Ждал он недолго. Прокурор его принял быстро:
— Слушаю вас.
— У меня жалоба на ваши органы.
— Слушаю вас внимательно. Вы принесли заявление?
— Нет. Сначала хотел поговорить.
— И зря. Написанное — значит продуманное. На кого жалоба? На какие органы?
— На ваш суд.
— Ну, это не совсем наши органы, хотя, безусловно, к нам имеют ближайшее отношение. В чем же дело?
— Суд не принимает дело.
— А в чем суть? Изложите.
— Мне дали по лицу на работе. Есть свидетели.
— Начальник, что ли? Справка, удостоверяющая побои, есть?
— Никакой он не начальник. И никаких побоев. Дал по морде и пошел.
— А вы?
— А я остался.
— То есть?
— В комнате остался.
— Не понимаю. Вы где работаете? Видите, насколько было бы проще, будь заявление написано. Так где?
— В ремтресте нашего района. Прораб я.
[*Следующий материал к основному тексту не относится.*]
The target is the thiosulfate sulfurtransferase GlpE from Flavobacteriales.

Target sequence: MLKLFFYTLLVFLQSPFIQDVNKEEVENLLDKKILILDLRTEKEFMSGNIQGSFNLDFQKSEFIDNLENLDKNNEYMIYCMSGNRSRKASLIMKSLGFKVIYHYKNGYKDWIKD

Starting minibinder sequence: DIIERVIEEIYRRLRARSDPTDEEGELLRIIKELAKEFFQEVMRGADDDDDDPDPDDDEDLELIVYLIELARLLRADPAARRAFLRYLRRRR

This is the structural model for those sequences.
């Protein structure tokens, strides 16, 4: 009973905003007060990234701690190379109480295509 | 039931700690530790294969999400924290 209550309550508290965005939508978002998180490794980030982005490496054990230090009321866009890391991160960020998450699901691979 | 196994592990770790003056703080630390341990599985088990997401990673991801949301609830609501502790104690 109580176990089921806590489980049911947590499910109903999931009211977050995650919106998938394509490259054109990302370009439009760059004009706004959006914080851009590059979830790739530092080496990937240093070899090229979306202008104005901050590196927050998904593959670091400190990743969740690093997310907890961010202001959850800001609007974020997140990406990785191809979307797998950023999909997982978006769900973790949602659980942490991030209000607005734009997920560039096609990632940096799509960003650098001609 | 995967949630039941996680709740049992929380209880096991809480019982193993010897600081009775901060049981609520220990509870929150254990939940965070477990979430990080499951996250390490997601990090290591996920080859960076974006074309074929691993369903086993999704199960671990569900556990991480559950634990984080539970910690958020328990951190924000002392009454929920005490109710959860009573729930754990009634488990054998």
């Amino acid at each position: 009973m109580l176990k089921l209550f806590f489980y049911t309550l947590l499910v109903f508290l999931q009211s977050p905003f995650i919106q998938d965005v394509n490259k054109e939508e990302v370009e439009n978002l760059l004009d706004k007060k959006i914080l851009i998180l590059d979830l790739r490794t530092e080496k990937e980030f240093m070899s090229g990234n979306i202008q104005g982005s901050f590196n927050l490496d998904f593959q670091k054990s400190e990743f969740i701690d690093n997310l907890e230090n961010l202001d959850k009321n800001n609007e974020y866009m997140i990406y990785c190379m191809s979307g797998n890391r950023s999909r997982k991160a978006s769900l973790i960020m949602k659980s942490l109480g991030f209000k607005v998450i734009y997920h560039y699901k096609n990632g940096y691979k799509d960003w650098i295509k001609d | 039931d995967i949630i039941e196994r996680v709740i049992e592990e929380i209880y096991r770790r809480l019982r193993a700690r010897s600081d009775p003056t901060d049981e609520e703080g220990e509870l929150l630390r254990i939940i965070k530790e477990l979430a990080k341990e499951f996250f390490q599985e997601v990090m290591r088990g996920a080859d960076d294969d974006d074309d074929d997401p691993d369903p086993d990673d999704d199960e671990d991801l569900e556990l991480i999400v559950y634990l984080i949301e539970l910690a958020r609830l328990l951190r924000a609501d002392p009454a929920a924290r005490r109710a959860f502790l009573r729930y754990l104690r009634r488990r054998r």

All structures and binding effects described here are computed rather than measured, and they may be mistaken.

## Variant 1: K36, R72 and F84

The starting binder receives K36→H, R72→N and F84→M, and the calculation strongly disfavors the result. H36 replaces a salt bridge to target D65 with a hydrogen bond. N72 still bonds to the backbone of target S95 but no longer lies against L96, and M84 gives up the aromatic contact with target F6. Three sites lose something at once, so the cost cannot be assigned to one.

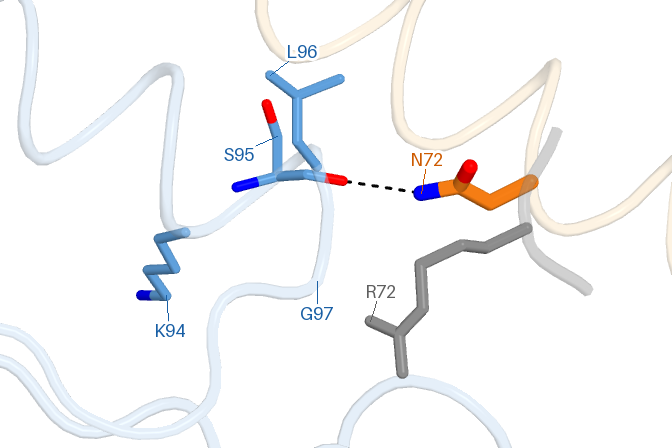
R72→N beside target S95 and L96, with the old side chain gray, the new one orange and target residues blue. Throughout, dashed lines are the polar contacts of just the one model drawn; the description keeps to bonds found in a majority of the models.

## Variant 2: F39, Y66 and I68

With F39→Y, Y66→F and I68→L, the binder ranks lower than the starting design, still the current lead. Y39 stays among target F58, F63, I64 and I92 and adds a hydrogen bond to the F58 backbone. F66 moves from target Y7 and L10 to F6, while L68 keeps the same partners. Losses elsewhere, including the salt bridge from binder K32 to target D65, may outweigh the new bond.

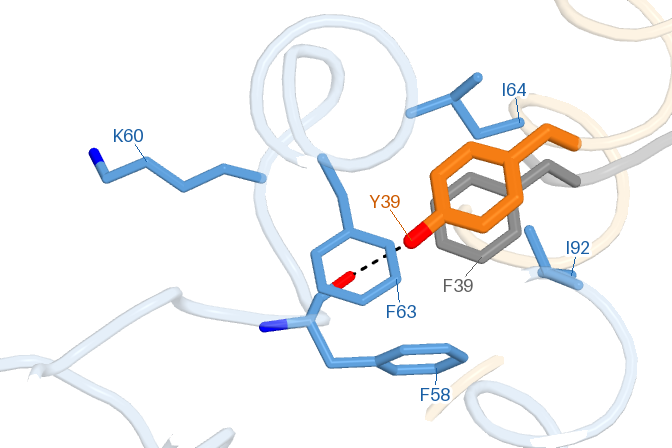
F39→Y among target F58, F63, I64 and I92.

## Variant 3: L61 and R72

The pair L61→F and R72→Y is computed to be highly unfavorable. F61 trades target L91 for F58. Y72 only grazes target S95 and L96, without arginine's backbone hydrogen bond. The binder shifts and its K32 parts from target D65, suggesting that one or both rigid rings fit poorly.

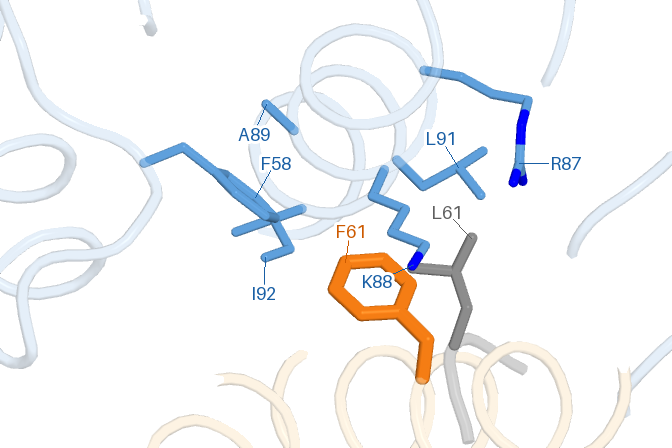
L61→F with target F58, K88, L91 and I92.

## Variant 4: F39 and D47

Вот.
— Мы вас давно ждем.
— Пока больницу не кончим, новые точки нам не дадут открыть. Ну, если не велят сверху. У нас еще полно точек незакрытых.
— Не надо было открывать много.
— А то вы не знаете. Если их много не откроешь, не откроют счета. Не будет денег. А откроешь много — не хватает рабочих. Вот и пооткрывали, а закончить ничего не можем. Дождетесь.
— И я думаю. Вы-то уже дождались. Извините. Шучу. Так где вас ударили: в больнице или в своей конторе?
— В больнице. Заведующий хирургическим отделением. Мы там делаем ремонт.
— Так вы — что? Судиться хотите?
— Ну.
— Увечья-то не было. Надо административно решать такие пустяки.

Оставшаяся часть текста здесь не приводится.